Thursday, November 20, 2003

Can Anyone Help Me Here?

A Protestant recently opined as follows during a discussion: "Well fundamentally all Catholics are hypocrites because neither Jesus (nor Paul) had any regard for oral law or oral tradition."

Now this is an interesting claim, and has me wondering what the fellow makes out of the story of Enoch. In Genesis, we read that Enoch, Methuselah's father, lived for 365 years and "walked with God: and he was not; for God took him." Genesis 5:24 (KJV). Well over a thousand years later, St. Paul wrote the Hebrews that "[b]y faith Enoch was translated that he should not see death; and was not found, because God had translated him: for before his translation he had this testimony, that he pleased God." Hebrews 11:5 (KJV). As I see it, while the inspired author of Genesis tells us Enoch pleased God (Enoch is twice described as "walking" with God) during his lifetime, he doesn't tell us whether Enoch was "translated" or whether Enoch underwent death.

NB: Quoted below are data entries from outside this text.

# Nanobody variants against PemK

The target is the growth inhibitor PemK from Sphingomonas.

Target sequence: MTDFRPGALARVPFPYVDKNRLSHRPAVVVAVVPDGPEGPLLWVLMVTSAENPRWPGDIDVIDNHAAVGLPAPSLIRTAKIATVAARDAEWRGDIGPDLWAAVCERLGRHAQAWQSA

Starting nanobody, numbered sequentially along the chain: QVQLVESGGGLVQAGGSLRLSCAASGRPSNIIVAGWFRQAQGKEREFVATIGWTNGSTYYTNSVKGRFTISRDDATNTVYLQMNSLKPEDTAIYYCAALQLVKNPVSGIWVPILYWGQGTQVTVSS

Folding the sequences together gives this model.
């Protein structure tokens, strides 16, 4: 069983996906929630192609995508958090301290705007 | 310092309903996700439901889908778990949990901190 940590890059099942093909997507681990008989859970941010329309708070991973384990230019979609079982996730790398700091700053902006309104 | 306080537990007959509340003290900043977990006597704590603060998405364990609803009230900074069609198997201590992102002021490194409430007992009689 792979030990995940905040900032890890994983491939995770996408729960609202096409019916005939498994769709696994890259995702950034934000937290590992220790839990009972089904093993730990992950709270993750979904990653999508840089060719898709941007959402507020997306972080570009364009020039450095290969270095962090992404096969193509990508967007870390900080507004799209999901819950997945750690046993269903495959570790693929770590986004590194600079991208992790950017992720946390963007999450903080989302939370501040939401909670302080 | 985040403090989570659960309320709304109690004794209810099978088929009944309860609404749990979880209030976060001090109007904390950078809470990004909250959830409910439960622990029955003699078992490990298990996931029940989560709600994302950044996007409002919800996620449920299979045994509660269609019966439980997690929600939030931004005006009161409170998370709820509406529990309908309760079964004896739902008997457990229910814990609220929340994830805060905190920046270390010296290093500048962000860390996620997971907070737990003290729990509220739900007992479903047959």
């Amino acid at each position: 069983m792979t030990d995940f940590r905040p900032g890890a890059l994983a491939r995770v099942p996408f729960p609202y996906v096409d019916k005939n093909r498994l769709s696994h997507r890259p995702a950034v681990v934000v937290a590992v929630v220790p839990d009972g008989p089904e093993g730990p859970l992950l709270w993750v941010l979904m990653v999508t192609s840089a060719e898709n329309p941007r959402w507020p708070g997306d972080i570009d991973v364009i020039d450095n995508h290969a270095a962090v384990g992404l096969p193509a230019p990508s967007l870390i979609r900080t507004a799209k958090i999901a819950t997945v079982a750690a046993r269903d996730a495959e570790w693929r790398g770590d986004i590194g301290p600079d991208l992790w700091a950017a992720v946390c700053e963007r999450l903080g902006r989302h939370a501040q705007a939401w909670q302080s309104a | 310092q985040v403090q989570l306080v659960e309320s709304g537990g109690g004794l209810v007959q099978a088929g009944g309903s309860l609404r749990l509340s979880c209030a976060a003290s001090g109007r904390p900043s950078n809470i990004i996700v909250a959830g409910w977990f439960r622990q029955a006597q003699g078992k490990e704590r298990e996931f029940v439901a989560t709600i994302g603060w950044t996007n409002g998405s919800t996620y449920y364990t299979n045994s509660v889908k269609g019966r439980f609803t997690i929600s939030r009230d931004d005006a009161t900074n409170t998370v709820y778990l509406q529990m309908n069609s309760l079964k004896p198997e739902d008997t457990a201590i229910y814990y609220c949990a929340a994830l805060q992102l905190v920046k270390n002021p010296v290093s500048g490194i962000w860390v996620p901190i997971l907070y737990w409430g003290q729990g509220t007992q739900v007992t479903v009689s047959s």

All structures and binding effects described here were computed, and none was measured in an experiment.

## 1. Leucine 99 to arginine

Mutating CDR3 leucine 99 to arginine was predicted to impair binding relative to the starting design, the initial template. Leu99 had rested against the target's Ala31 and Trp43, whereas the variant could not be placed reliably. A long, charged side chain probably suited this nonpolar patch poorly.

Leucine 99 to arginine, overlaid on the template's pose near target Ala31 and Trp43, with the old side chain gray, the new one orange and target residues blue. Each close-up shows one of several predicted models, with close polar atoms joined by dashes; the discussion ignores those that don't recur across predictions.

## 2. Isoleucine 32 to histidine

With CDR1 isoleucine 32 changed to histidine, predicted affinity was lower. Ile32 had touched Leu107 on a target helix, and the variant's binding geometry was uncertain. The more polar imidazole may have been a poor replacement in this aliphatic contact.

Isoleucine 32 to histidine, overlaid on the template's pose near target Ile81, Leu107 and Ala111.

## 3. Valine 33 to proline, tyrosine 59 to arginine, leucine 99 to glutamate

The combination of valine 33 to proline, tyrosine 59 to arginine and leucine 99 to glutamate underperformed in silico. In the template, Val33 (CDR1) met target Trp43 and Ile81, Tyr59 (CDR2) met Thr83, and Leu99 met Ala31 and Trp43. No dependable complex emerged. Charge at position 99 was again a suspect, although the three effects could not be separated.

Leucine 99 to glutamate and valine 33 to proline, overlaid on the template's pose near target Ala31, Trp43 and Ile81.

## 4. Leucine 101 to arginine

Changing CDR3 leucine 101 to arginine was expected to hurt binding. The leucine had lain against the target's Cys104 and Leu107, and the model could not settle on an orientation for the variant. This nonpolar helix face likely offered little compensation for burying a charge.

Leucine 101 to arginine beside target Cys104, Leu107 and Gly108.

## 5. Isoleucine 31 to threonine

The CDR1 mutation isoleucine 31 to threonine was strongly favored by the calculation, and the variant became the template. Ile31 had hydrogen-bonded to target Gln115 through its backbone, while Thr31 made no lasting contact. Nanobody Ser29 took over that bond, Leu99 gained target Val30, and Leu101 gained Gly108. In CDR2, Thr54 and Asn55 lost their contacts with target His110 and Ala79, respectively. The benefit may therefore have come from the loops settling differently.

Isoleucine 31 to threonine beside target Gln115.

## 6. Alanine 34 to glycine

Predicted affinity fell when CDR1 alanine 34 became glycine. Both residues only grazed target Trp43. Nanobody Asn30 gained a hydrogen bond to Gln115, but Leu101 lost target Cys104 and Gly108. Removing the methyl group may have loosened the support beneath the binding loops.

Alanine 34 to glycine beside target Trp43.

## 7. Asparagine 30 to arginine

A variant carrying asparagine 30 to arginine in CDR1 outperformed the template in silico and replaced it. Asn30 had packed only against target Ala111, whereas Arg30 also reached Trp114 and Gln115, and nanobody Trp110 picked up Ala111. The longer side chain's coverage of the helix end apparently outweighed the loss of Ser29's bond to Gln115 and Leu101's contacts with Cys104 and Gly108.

It also seems to me that the fellow ought to conclude that the additional elements in St. Paul's story aren't found in Holy Scripture before Paul wrote to the Hebrews. These elements do appear in the book of Sirach ("Enoch pleased the Lord, and was translated, being an example of repentance to all generations." Sirach 44:16; "But upon the earth was no man created like Enoch; for he was taken from the earth." Sirach 49:14). But my understanding is that Protestants believe the book of Sirach, while wrongly included in the "false" Catholic canon as "Ecclesiasticus", is not Scripture. That conviction firmly places Sirach's information in the category of "extra-biblical tradition," and it still doesn't answer the question of how this tradition remained in the Jewish mind from the date of Genesis' composition (2,000 - 1,200 BC?) to the date of Sirach's authorship (2nd Century B.C.).

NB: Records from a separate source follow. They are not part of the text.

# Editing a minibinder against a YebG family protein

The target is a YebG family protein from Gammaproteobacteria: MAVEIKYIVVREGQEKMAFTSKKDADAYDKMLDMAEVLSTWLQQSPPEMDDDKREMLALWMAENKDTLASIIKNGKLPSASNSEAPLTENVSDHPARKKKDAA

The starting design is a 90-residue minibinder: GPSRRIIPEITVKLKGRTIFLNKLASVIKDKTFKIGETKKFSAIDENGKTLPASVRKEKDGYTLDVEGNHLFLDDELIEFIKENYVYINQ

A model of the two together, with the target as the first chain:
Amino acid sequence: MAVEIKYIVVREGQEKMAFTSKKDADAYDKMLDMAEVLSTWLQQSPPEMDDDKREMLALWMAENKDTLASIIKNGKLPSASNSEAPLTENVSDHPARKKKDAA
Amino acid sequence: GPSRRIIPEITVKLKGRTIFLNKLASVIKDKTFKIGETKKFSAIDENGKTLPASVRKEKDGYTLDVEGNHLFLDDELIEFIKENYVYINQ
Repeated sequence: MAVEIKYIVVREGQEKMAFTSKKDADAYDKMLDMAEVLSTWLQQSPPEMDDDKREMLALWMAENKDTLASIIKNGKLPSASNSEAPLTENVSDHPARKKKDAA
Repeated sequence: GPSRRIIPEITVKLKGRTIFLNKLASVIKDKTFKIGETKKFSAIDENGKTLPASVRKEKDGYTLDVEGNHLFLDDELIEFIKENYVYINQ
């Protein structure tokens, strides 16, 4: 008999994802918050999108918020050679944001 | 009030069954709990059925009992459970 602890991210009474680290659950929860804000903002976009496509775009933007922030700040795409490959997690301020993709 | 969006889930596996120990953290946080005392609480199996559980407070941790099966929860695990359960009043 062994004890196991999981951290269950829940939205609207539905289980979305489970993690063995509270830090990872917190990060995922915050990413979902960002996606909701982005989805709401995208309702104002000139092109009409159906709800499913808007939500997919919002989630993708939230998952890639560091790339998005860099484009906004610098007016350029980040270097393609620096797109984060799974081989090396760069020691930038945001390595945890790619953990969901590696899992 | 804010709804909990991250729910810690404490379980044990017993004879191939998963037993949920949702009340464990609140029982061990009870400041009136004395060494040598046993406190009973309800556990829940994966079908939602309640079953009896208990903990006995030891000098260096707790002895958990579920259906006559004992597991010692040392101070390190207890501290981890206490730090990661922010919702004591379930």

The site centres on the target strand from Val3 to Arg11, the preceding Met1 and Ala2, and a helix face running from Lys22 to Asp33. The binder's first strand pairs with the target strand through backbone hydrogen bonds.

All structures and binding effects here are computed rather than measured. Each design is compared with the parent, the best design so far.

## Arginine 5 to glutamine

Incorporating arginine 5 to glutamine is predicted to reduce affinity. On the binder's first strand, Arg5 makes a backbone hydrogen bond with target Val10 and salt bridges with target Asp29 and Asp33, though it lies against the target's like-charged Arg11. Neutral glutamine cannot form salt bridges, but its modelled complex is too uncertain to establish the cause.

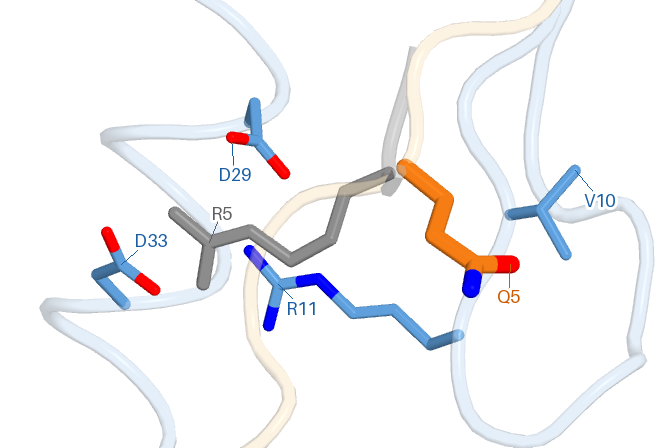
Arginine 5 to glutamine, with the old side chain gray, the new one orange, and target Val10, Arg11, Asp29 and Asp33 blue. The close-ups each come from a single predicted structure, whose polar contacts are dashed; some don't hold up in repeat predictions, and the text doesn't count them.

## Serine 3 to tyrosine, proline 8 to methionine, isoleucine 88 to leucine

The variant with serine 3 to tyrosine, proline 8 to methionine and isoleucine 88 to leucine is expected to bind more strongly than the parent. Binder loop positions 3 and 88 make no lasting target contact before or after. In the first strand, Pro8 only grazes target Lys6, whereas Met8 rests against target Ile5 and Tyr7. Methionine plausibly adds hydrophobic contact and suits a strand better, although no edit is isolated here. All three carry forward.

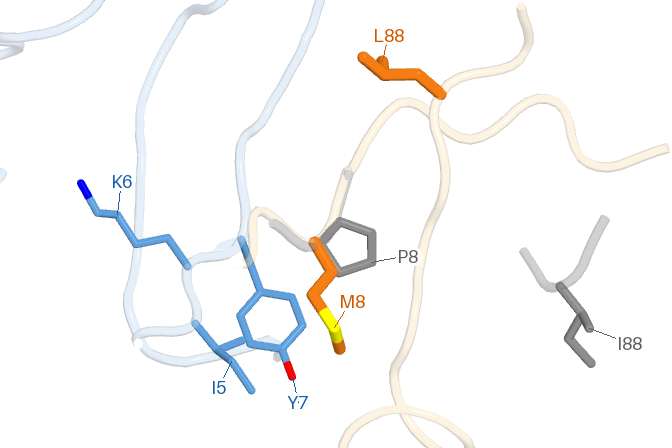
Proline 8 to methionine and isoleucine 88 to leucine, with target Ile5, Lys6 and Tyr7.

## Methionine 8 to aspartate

There being no Scripture which contains the additional elements of Enoch's story, it seems to me that someone who rejects the idea of infallible Tradition can only conclude that Enoch's whole story was preserved (a) by oral and perhaps written knowledge that was not God-breathed, or (b) by Scripture which existed from Moses' day to the day St. Paul wrote Hebrews and which then vanished. Since I'm not aware of anyone who maintains (b), I'm left wondering why St. Paul apparently had such high regard for this non-Biblical information that he included it in his letter to the Hebrews.